Work request ->
Given the material below, output exactly the lines from the line with "## Round 1: D68N" to the line with "## Round 3: S67V", both ends included, and no other lines.

Information given ->
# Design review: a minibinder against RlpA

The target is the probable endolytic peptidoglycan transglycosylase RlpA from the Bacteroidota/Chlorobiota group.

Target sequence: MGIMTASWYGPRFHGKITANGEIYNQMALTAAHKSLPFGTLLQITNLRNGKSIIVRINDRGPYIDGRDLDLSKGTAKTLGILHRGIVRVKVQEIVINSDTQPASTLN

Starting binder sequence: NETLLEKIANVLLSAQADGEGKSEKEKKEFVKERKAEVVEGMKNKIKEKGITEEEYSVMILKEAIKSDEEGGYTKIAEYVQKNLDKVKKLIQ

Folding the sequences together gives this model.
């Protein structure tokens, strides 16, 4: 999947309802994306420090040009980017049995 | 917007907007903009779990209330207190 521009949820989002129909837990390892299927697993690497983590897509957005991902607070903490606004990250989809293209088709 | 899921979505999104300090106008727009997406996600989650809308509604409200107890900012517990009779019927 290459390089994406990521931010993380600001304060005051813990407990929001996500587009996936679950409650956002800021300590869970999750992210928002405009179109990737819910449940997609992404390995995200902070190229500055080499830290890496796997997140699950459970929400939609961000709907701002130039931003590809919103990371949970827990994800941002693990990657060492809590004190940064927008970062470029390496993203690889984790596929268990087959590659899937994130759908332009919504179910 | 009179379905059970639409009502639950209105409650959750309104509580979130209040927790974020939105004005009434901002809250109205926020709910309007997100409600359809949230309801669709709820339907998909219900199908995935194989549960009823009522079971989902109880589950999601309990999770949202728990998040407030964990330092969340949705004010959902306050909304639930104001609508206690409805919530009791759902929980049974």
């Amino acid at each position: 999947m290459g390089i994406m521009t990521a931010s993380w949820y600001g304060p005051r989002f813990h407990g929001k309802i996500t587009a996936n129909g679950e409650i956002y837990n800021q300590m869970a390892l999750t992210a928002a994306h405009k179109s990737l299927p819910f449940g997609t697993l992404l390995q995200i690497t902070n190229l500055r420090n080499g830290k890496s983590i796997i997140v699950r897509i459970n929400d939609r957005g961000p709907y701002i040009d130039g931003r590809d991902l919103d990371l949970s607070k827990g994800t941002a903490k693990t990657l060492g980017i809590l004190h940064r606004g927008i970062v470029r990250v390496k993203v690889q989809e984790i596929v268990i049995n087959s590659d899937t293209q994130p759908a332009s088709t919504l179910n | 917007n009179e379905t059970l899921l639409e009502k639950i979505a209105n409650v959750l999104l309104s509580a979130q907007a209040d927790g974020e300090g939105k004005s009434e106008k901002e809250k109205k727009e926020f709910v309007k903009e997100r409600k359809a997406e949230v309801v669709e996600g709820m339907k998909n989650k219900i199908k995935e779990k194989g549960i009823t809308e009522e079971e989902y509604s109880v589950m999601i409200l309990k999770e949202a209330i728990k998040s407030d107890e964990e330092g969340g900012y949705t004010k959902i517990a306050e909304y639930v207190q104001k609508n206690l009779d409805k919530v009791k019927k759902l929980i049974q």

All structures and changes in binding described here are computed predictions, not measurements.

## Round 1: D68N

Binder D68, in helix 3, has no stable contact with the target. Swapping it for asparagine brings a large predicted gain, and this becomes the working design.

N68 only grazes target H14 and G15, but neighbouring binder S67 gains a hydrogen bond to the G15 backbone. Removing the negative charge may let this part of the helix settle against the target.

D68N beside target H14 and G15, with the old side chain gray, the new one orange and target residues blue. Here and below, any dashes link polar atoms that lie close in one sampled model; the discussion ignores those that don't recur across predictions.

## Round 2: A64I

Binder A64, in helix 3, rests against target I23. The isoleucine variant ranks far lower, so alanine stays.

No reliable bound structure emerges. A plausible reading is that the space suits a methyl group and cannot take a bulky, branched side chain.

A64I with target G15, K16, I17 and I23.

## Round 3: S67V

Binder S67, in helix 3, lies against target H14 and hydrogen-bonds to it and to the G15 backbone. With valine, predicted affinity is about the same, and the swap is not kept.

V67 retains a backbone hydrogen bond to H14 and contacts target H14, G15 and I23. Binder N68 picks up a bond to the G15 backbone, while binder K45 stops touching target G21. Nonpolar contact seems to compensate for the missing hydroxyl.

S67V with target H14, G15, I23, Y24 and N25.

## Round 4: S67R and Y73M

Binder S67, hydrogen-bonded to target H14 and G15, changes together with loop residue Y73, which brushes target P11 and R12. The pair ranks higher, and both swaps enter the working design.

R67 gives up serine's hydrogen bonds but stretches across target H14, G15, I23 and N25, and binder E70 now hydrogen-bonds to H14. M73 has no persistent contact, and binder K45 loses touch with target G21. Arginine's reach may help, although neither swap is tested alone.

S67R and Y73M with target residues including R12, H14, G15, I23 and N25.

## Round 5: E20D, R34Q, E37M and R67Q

...

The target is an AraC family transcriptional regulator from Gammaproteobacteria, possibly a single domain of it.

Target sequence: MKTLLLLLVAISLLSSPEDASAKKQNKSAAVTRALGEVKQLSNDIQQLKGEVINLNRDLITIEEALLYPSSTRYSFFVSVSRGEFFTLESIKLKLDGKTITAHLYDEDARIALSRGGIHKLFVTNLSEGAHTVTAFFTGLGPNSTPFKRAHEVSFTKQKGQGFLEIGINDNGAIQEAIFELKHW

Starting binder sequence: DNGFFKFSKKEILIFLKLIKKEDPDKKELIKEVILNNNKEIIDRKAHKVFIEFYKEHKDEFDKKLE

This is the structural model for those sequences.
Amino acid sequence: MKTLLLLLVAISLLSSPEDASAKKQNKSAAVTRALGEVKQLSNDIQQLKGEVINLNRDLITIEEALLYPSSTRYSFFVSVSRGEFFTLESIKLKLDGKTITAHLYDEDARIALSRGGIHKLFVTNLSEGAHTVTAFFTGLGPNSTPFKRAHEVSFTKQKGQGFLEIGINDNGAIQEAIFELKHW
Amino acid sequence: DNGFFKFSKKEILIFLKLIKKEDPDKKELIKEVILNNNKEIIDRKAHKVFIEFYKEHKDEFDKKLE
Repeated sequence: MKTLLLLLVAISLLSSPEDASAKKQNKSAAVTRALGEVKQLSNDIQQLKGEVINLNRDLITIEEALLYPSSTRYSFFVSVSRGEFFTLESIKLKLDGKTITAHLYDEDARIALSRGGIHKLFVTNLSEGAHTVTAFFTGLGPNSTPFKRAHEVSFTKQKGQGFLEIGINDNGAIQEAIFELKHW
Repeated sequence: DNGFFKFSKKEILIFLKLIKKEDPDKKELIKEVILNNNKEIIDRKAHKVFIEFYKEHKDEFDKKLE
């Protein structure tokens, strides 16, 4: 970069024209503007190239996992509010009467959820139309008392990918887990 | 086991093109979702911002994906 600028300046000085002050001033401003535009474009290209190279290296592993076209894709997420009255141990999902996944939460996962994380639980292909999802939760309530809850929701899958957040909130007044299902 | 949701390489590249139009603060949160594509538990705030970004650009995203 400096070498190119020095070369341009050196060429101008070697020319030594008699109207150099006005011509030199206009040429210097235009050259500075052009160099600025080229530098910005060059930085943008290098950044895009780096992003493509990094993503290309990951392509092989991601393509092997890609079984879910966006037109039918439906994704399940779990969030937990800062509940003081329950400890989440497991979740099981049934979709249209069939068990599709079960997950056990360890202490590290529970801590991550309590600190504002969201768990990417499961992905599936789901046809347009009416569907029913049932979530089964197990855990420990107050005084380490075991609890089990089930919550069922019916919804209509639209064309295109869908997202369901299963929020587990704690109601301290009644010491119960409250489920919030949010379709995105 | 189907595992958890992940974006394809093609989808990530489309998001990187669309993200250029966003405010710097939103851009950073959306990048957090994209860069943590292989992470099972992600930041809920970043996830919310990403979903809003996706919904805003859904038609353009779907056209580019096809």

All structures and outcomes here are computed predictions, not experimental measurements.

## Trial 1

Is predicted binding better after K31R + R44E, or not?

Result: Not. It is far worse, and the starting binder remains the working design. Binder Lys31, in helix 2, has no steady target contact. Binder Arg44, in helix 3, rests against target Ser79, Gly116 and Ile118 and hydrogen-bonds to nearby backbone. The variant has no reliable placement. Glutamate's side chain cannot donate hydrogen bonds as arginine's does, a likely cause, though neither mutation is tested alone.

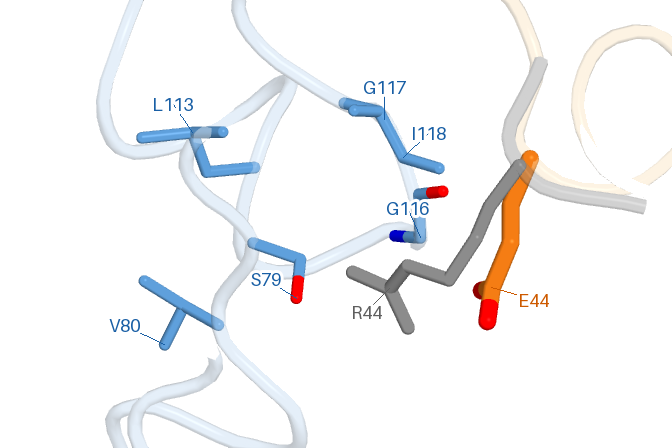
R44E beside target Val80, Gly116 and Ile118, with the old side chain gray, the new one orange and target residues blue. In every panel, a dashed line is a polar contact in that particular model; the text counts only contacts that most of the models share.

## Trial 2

Task solution ->
## Round 1: D68N

Binder D68, in helix 3, has no stable contact with the target. Swapping it for asparagine brings a large predicted gain, and this becomes the working design.

N68 only grazes target H14 and G15, but neighbouring binder S67 gains a hydrogen bond to the G15 backbone. Removing the negative charge may let this part of the helix settle against the target.

D68N beside target H14 and G15, with the old side chain gray, the new one orange and target residues blue. Here and below, any dashes link polar atoms that lie close in one sampled model; the discussion ignores those that don't recur across predictions.

## Round 2: A64I

Binder A64, in helix 3, rests against target I23. The isoleucine variant ranks far lower, so alanine stays.

No reliable bound structure emerges. A plausible reading is that the space suits a methyl group and cannot take a bulky, branched side chain.

A64I with target G15, K16, I17 and I23.

## Round 3: S67V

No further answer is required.